Regarding Beth's death, critics agree that Dawn did not intentionally shoot her, and that it was rather an accident or a matter of reflex, commenting on Dawn's surprised expression at the trigger having been activated. Alan Sepinwall of HitFix stated that because the season had mostly neglected that Maggie and Beth are sisters, Beth's death in "Coda" does not have the emotional impact it could have when Maggie breaks down in grief at the sight of Beth's lifeless body. Matt Fowler of IGN said that although Beth's death was predictable, it "felt like a big moment and it's always wrenching to see other characters react to the death of their loved ones" and that although he liked Beth, he "still mostly felt bad about her death because Daryl and Maggie (who seemed to have to be reminded this week that Beth being gone at all was a topic she should care about) felt bad about it." Fowler ultimately gave the episode a 7.6 out of 10. Kinney said she understood Maggie not expressing much concern about Beth's whereabouts because it is "a world where they're losing people a lot. And if you're going to survive, you can't sit around mourning for very long," and that Maggie likely had unseen moments where she worried about Beth. Zach Handlen of The A.V. Club stated that the episode ends in "a shocking finale which reminds us that, whatever else it's learned, the show still hasn't given up on its most beloved trick: killing people because it can. Beth's sudden death was a shock, no question, although I imagine some viewers were expecting just such a gut-punch."

Rob Bricken, writing for io9, commented negatively on Beth's death.
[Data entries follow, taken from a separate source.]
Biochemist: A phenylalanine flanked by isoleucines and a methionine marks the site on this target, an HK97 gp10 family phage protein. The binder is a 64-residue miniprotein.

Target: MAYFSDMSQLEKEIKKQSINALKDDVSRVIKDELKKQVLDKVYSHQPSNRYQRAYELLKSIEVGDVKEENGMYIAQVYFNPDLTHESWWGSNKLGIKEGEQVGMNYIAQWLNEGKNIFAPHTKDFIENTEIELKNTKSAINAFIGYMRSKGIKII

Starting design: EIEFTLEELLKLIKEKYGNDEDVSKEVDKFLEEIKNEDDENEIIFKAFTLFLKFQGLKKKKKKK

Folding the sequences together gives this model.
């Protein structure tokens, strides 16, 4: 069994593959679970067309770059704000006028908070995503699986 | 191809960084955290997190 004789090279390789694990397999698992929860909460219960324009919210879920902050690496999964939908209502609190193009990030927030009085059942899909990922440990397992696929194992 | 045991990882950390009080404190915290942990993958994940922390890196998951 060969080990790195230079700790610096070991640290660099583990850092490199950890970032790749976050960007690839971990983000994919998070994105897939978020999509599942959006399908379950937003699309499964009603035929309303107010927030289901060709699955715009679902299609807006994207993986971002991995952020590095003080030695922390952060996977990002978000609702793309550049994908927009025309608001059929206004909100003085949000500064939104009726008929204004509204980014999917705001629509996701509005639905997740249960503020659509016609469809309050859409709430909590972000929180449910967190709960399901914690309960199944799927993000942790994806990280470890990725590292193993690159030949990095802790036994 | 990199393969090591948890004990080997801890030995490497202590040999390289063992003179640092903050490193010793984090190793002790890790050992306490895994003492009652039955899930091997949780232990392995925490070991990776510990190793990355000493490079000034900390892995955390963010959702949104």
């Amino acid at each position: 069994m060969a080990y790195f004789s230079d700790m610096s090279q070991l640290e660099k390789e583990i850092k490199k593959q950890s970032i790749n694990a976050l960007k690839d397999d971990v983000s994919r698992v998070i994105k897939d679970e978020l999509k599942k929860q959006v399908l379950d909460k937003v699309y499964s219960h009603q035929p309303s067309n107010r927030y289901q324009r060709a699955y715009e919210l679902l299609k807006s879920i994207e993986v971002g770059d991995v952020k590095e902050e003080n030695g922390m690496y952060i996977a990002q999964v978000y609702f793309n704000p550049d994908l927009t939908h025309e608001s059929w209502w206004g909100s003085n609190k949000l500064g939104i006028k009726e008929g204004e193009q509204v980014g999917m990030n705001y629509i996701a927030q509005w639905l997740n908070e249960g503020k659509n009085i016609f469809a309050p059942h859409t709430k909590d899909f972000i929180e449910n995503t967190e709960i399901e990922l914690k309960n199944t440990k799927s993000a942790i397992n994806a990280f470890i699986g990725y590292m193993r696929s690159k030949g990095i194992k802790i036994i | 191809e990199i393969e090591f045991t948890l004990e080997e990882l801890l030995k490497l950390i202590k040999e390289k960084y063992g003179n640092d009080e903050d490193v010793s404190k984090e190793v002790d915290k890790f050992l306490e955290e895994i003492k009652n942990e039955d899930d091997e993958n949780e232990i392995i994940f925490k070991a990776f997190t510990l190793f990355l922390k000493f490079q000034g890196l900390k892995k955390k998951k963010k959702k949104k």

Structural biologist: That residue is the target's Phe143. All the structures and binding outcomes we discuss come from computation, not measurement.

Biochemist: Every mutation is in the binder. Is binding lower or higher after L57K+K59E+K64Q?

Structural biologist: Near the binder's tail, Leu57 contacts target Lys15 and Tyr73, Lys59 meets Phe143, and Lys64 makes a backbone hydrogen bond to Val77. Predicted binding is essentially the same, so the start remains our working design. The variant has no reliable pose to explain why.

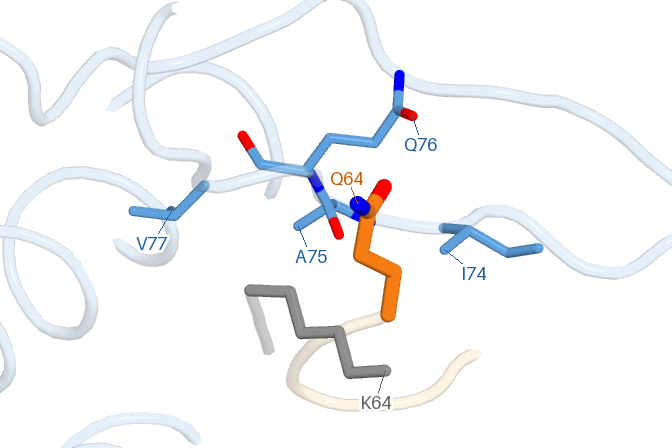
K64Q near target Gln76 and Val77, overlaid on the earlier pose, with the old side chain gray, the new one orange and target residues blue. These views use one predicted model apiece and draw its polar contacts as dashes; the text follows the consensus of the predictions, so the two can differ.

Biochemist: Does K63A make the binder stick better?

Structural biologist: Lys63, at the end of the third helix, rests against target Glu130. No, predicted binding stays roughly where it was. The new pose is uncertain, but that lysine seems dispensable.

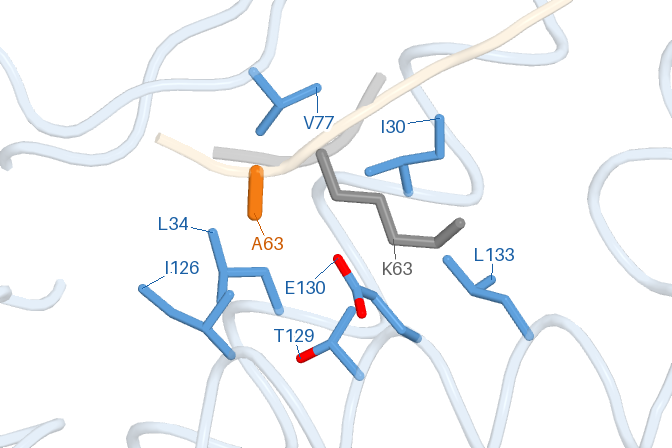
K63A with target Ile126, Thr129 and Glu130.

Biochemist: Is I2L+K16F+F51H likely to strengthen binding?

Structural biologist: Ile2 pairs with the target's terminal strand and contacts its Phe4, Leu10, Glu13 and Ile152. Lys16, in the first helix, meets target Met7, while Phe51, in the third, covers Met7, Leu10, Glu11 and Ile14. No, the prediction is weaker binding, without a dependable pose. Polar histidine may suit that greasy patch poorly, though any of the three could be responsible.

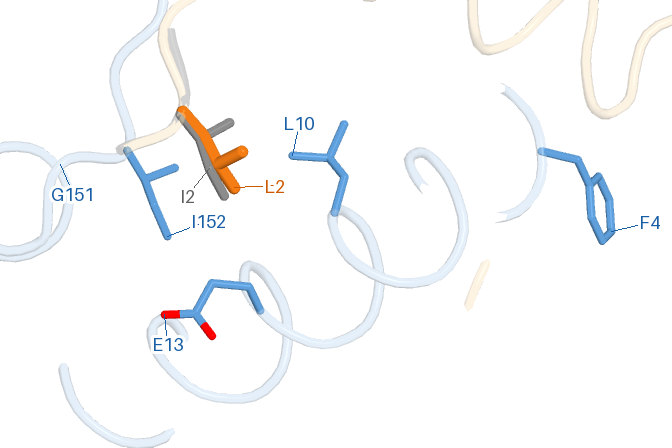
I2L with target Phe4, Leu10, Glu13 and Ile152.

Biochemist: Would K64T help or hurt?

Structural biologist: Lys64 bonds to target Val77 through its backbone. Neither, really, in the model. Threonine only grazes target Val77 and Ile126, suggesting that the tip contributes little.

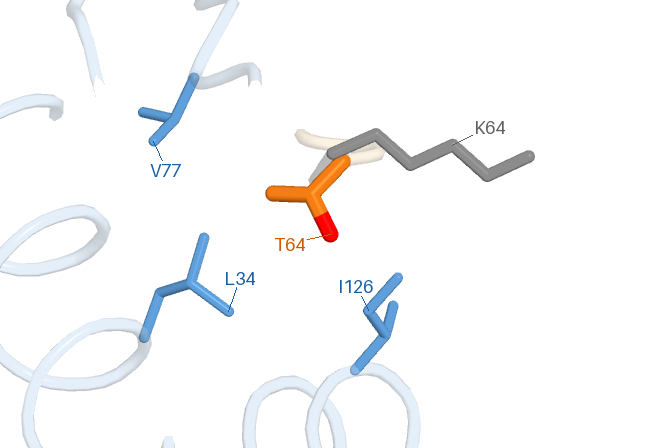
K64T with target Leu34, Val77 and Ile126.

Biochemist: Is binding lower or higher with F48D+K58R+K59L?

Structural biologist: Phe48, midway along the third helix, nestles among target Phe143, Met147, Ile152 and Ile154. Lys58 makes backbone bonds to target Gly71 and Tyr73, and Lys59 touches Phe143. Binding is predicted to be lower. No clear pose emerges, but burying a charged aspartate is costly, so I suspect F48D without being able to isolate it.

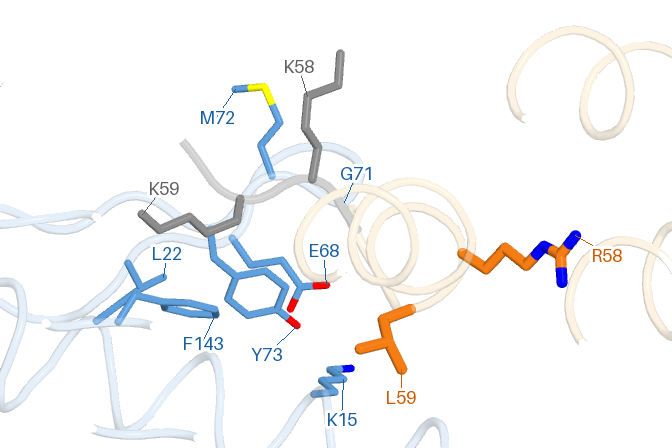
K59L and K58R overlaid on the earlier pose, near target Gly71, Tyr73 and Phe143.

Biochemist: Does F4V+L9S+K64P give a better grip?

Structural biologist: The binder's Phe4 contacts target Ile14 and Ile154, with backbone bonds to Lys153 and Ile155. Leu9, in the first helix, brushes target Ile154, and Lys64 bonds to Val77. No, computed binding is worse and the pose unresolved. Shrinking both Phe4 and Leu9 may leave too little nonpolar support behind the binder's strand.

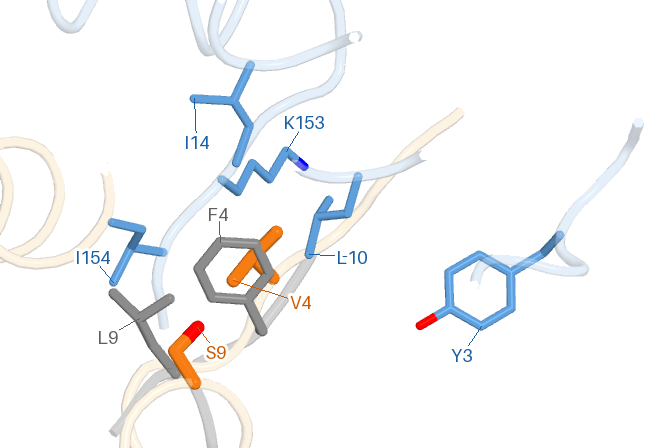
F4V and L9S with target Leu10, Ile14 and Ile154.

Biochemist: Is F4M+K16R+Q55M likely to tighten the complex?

He criticized the deaths of Dawn and Beth as a "wasted opportunity", citing the "childish, ridiculous logic" Dawn had for demanding Noah back even though she had "zero leverage", and Beth's "inexplicable, dumb decision" to stab Dawn in the shoulder. He wondered: So what the hell was [Beth] trying to do? Get Dawn killed indirectly? Free the hospital from her idiotic non-control? Commit suicide by idiot? Whatever she was trying to accomplish — presumably getting rid of Dawn in some manner — weren't there many, many other ways to do it that didn't involve her almost certainly getting shot or potentially turning the hostage trade into a bloodbath? We'll never know, because Beth is dead.
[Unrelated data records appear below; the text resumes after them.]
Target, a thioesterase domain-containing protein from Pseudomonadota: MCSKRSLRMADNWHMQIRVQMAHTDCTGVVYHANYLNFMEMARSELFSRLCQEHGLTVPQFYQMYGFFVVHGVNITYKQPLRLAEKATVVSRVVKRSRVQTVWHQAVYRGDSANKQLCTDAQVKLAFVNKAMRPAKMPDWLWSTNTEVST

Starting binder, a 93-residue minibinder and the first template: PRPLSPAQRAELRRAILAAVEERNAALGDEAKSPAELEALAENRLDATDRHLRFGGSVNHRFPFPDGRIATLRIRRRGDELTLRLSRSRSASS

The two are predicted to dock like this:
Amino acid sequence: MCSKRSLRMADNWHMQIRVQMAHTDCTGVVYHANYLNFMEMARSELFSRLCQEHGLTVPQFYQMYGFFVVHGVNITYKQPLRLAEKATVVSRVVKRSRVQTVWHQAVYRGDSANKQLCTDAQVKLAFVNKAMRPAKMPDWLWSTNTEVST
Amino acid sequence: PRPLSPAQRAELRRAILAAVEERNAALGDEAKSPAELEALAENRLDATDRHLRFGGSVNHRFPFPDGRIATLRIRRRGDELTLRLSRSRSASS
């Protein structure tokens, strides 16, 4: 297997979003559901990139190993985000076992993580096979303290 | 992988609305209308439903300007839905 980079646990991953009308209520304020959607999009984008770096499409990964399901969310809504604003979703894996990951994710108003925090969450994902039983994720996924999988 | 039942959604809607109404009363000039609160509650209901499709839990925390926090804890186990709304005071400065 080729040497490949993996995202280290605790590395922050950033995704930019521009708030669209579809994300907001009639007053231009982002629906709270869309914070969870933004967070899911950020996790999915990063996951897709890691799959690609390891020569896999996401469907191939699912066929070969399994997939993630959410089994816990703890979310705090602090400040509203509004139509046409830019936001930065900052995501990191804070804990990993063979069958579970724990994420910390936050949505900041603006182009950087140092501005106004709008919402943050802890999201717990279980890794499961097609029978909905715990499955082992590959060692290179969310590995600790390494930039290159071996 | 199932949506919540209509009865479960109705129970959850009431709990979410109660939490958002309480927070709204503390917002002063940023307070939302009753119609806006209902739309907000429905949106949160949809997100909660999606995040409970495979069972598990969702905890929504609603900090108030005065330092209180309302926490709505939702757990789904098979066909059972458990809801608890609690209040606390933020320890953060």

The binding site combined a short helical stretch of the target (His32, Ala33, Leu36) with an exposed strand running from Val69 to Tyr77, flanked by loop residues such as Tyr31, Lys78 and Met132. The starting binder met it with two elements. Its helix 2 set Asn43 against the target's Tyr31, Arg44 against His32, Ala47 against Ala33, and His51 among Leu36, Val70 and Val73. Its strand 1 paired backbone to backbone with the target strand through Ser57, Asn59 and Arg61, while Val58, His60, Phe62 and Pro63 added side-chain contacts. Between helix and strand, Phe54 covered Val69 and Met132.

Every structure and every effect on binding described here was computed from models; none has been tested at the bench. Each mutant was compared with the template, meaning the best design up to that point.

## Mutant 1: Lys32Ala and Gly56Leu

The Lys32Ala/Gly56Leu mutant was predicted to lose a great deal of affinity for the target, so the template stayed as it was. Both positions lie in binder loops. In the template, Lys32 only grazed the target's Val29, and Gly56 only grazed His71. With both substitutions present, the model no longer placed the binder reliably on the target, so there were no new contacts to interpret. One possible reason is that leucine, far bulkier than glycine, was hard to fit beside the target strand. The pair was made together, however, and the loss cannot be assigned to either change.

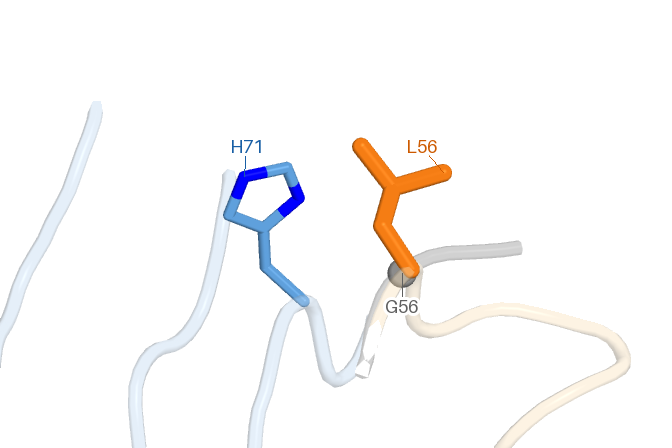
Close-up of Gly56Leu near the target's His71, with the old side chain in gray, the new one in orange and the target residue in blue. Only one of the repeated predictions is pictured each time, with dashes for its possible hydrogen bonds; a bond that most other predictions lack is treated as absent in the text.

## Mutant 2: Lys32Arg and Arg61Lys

For her performance as Beth in the fifth season, Kinney was nominated in 2015 for the Saturn Award for Best Supporting Actress on Television.

==Legacy==
On 18 September 2026, Emily Kinney released the extended play, I Cried When You Died, which is based off her time on the show, and the character of Beth. It consists of five songs, four of which are covers from the show that she performed as the character. The EP is also named after responses Kinney gets from fans in regards to her character's death on the show.